The Nation: In Wisconsin … in March of 2011, while busting the teachers unions in his state, Walker lifted the cap on virtual schools and removed the program’s income requirements. State Representative Robin Vos, the Wisconsin state chair for ALEC, sponsored the bill codifying Walker’s radical expansion of online, for-profit schools. Vos’s bill not only lifts the cap but also makes new, for-profit virtual charters easier to establish.The latest study, the K-12 Academic Report, took a look at Wisconsin Virtual Academy's scores, compared to the states public schools. Here's the graph:
Bob Reber, President of the Wisconsin Coalition of Virtual School Families, said “Despite their millions of dollars, dozens of lawyers and and army of lobbyists who tried to stifle this innovation, virtual schools are a permanent reality and are alive and well in Wisconsin.”Check out this story from 2010: $12 an Hour for Teachers, $1.7 Million a Year for the Teachers’ Boss: Your Property Tax Dollars at Work in McFarland-Posted on October 12, 2010
Education Sec. Betsy DeVos backs every effort of privatization, despite the scores shown above. Here are a few of her comments:
School choice’s many components: “We think of the educational choice movement as involving many parts: vouchers and tax credits, certainly, but also virtual schools, magnet schools, homeschooling, and charter schools.” 2013. "One long-term trend that’s working in our favor is technology. It seems to me that, in the internet age, the tendency to equate ‘education’ with specific school buildings is going to be greatly diminished.” 2013.Online Charter Schools...what could go wrong? Wow, the internet age!!! And yet, the bad news keeps rollin' in on those charter online schools:
Online Charter Students in Ohio Perform Far Worse Than Peers, Study Finds: Students in Ohio's burgeoning full-time online charter schools perform far worse on state assessments than similar students in brick-and-mortar charter and regular schools, according to a new study from researchers at New York University and the RAND Corporation.
1. The schools, which deliver instruction entirely or primarily via the internet, tend to attract lower-income, lower-performing white students, then fail to provide those children with the supports they need, the study concluded.
2. "Students in Ohio e-schools are losing anywhere between 75 days and a full school year of learning compared to their peers in traditional public schools and brick-and-mortar charter schools. If kids are in e-schools for a long time, they're likely going to fall very far behind their peers," a policy researcher at the RAND Corporation said in an interview.
3. Closely mirrors a nationwide 2015 study of cyber charter school performance by Stanford University's Center for Research on Education Outcomes, which found that more than two-thirds of the country's 200 or so cyber charters perform worse than comparable traditional schools.
And because taxpayers have money to burn, how about court battles with the privateers?
EdWeek: Ohio state officials contend the nine schools were paid for more than 9,000 students who did not complete enough coursework to be considered full-time.

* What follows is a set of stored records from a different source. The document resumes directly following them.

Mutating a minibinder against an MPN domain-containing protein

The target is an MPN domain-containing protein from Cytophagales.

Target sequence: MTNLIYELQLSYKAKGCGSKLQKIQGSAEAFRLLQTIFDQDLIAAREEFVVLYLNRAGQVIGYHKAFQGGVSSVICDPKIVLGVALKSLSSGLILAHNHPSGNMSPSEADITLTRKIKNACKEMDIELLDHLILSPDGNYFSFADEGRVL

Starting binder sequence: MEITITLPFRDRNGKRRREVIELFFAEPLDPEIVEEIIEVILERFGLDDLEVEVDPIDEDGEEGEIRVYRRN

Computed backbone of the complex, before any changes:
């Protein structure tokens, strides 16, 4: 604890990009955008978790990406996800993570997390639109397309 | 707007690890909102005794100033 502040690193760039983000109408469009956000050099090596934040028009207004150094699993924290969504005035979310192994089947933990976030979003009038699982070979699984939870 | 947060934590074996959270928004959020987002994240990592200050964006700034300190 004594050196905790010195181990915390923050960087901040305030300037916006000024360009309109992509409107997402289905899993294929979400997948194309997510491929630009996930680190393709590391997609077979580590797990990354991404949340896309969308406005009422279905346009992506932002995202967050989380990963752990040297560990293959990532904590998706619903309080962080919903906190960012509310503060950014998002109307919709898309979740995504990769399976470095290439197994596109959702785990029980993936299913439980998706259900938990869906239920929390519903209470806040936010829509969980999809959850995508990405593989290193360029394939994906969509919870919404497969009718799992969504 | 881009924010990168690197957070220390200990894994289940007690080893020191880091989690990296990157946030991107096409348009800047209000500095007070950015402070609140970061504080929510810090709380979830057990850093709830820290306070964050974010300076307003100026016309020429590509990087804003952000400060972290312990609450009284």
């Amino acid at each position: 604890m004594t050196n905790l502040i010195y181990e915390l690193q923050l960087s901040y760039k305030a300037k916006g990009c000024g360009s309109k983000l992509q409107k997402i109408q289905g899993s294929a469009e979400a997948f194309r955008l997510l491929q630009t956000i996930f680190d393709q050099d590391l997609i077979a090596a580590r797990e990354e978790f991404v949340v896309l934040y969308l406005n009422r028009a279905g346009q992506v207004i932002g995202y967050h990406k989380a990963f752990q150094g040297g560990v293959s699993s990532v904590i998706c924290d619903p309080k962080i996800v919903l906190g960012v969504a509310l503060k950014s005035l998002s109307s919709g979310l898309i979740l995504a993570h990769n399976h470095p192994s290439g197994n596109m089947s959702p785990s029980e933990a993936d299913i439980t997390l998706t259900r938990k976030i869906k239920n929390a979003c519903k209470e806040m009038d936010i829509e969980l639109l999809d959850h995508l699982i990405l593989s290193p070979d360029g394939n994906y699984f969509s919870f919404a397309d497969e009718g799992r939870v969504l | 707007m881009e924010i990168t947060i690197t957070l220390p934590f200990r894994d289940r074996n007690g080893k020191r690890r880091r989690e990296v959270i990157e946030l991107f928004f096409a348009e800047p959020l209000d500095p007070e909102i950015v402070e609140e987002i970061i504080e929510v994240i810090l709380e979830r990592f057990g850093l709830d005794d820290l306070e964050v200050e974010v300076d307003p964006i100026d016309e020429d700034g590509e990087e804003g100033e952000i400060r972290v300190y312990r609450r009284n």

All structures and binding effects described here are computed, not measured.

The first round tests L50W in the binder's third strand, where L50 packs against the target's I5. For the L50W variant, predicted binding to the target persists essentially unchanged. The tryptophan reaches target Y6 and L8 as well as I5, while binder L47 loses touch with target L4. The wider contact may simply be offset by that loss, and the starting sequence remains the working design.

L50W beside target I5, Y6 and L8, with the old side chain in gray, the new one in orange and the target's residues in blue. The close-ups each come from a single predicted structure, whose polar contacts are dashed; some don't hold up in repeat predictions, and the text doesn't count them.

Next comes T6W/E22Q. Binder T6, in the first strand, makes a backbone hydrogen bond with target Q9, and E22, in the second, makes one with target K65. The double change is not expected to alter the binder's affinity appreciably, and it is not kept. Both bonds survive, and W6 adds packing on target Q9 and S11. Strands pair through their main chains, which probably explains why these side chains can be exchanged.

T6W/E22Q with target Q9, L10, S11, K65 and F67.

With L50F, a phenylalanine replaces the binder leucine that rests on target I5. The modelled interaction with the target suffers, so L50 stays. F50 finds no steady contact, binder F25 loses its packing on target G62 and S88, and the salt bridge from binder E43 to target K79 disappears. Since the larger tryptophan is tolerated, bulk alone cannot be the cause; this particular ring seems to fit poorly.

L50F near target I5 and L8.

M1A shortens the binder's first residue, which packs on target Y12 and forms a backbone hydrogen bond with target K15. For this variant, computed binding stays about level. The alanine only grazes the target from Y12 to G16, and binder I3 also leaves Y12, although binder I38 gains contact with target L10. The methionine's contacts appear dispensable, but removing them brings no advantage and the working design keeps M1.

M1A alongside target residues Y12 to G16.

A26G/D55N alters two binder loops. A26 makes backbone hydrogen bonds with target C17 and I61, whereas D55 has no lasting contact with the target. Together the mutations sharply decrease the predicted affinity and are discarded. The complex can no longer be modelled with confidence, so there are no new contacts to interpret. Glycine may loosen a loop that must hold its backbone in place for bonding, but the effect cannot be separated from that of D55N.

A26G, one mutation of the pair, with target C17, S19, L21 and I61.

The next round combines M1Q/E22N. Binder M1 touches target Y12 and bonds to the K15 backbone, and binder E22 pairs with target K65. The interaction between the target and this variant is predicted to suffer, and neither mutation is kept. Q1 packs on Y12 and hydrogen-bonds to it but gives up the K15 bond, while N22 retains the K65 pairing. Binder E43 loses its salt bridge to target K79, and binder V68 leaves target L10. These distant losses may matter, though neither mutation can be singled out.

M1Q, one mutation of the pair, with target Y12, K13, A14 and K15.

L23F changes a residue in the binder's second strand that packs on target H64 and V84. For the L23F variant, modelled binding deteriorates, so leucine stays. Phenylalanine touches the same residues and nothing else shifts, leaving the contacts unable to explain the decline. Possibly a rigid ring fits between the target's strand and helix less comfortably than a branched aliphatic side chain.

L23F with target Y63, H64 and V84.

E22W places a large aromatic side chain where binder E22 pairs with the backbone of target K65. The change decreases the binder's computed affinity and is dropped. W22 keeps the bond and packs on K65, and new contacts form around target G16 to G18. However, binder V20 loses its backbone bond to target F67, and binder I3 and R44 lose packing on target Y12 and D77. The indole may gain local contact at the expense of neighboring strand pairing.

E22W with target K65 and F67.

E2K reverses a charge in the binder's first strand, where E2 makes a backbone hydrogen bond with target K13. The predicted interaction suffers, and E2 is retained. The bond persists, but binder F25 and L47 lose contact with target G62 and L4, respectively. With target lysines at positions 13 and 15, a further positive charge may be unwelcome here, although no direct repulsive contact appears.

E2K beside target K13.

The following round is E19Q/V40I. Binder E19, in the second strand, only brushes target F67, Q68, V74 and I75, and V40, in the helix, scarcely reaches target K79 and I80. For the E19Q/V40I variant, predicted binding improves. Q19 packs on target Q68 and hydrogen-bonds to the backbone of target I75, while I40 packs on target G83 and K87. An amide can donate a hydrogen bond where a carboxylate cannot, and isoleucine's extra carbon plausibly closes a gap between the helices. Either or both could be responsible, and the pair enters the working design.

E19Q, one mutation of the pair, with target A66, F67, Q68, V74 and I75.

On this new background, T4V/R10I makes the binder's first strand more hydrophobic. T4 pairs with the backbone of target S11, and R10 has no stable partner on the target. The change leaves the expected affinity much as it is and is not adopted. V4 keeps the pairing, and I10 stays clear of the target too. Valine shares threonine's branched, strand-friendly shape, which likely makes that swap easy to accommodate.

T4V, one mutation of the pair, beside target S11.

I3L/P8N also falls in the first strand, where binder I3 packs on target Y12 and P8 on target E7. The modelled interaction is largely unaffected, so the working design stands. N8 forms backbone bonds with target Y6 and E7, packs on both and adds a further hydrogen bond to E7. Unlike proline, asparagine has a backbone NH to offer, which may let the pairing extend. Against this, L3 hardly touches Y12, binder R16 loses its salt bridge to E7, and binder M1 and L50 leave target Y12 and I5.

The state's largest e-school, the 15,000-student Electronic Classroom of Tomorrow, has contested the results via a lawsuit and administrative appeals.
Florida was one of the first states to undertake a program of “virtual schools” … In addition, twelve states have expanded virtual school programs or online course requirements this year.
This legislative juggernaut has coincided with a gold rush of investors clamoring to get a piece of the K-12 education market. It’s big business, and getting bigger: One study estimated that revenues from the K-12 online learning industry will grow by 43 percent between 2010 and 2015, with revenues reaching $24.4 billion.
The rush to privatize education will also turn tens of thousands of students into guinea pigs in a national experiment in virtual learning—a relatively new idea that allows for-profit companies to administer public schools completely online, with no brick-and-mortar classrooms or traditional teachers.